AK-47 Syaikh Usamah bin Ladin

49

Senjata yang diklaim diperoleh dari kediaman Syaikh Usamah bin Ladin, ketika beliau rahimahullah dibunuh oleh tentara AS, dipajang di markas CIA di Langley, Virginia, lansir DM pada Jumat (25/7/2013).

AK-47 itu diklaim diambil setelah Syaikh Usamah dinyatakan gugur tertembak di kediamannya di komplek Abbotabad dalam serangan tengah malam pada Mei 2011.

syaikh usamah
Syaikh Usamah bin Ladin rahimahullah

Senjata itu ditelusuri merupakan AK-47 Rusia, namun kurator museum CIA Toni Hiley mengklaim kepada NBC bahwa penjelasan untuk adanya tanda-tanda senjata itu buatan Cina masih merupakan misteri.

Menurut kesaksian seorang ikhwan yang berjihad di bumi Afghanistan dan mendapatkan kesempatan langka bertemu langsung dan bertatap muka dengan Syaikh Usamah bin Ladin, beliau memang selalu siap membawa mushaf kecil, senjata sejenis AK, dan tongkat. Di mana membawa ketiga-tiganya, yaitu mushaf, senjata, dan tongkat, adalah bagian dari Sunnah.

AK-47 (Avtomat Kalashnikova 1947) adalah senapan serbu yang dirancang oleh Mikhail Kalashnikov dan diproduksi oleh pembuat senjata Rusia IZhMASh.

Selain senjata legendaris itu, perencanaan rinci akan serangan terhadap tempat persembunyian Syaikh Usamah juga terlihat di museum tersebut, dengan miniatur komplek Abbotabad yang digunakan mantan direktur CIA Leon Panetta untuk merencanakan misi kotor mereka.

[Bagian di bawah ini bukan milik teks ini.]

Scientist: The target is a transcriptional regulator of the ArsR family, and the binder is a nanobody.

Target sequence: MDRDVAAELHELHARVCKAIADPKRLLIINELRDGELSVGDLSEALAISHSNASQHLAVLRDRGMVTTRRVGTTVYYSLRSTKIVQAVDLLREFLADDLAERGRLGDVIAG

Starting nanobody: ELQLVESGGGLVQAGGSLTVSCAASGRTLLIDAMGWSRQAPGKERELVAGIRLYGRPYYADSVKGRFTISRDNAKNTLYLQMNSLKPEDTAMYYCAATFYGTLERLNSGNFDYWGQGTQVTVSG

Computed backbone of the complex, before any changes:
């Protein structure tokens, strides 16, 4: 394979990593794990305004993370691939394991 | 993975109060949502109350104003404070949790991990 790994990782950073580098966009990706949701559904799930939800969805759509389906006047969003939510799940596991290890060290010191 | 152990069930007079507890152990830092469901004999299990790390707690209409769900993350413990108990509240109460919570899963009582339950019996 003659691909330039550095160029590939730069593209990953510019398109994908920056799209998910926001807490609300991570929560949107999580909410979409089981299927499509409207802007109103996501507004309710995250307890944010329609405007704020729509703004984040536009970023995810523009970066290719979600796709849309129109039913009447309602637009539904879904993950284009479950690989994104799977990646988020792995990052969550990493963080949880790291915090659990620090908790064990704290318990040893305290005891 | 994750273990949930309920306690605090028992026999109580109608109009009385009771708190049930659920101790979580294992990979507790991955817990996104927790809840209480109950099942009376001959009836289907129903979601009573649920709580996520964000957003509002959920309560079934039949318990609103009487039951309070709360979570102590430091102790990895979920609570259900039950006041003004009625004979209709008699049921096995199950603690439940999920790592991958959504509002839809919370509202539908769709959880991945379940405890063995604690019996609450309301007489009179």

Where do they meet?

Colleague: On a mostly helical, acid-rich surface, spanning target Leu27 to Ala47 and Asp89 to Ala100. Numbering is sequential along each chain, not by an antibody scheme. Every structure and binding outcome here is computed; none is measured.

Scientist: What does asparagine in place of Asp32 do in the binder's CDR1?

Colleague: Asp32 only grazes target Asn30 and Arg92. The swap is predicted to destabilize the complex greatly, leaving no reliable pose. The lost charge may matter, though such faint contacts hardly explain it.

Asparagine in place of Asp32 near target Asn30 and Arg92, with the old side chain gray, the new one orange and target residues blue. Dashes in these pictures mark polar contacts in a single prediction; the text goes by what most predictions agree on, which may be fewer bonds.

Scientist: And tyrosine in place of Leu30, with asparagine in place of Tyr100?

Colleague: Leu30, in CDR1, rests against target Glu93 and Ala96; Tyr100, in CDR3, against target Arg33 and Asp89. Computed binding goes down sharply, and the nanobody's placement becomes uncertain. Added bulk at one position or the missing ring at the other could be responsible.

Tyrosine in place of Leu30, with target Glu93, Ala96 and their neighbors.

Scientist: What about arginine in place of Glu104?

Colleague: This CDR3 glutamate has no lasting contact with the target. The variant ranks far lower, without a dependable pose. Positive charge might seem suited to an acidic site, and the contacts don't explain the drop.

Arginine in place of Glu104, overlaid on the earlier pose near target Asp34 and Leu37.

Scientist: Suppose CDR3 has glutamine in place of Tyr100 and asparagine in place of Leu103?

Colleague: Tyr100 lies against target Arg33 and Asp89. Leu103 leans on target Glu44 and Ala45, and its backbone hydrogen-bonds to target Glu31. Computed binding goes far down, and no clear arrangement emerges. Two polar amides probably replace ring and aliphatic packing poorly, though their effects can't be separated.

Rincian komplek Abbotabad itu mereka klaim dibuat begitu akurat. Intelijen mereka juga mengklaim bahwa mereka merasa seperti sudah pernah ke sana sebelumnya saat diturunkan ke lokasi.

cia plan
Rincian gambar kompleks Abbotabad tempat persembunyian Syaikh Usamah bin Ladin

CIA mengklaim telah merencanakan serangan terhadap Syaikh Usamah sejak September 2010.

CIA menemukan tempat persembunyian Syaikh Usamah bin Ladin dengan melacak orang-orang yang mereka anggap terkait dengannya dan dengan memanfaatkan orang yang dianggap bisa membocorkan informasi tentangnya.

Setelah mempelajari lokasi keberadaan Syaikh Usamah, mereka mengklaim segera menjalankan serangan pada bulan Mei 2011.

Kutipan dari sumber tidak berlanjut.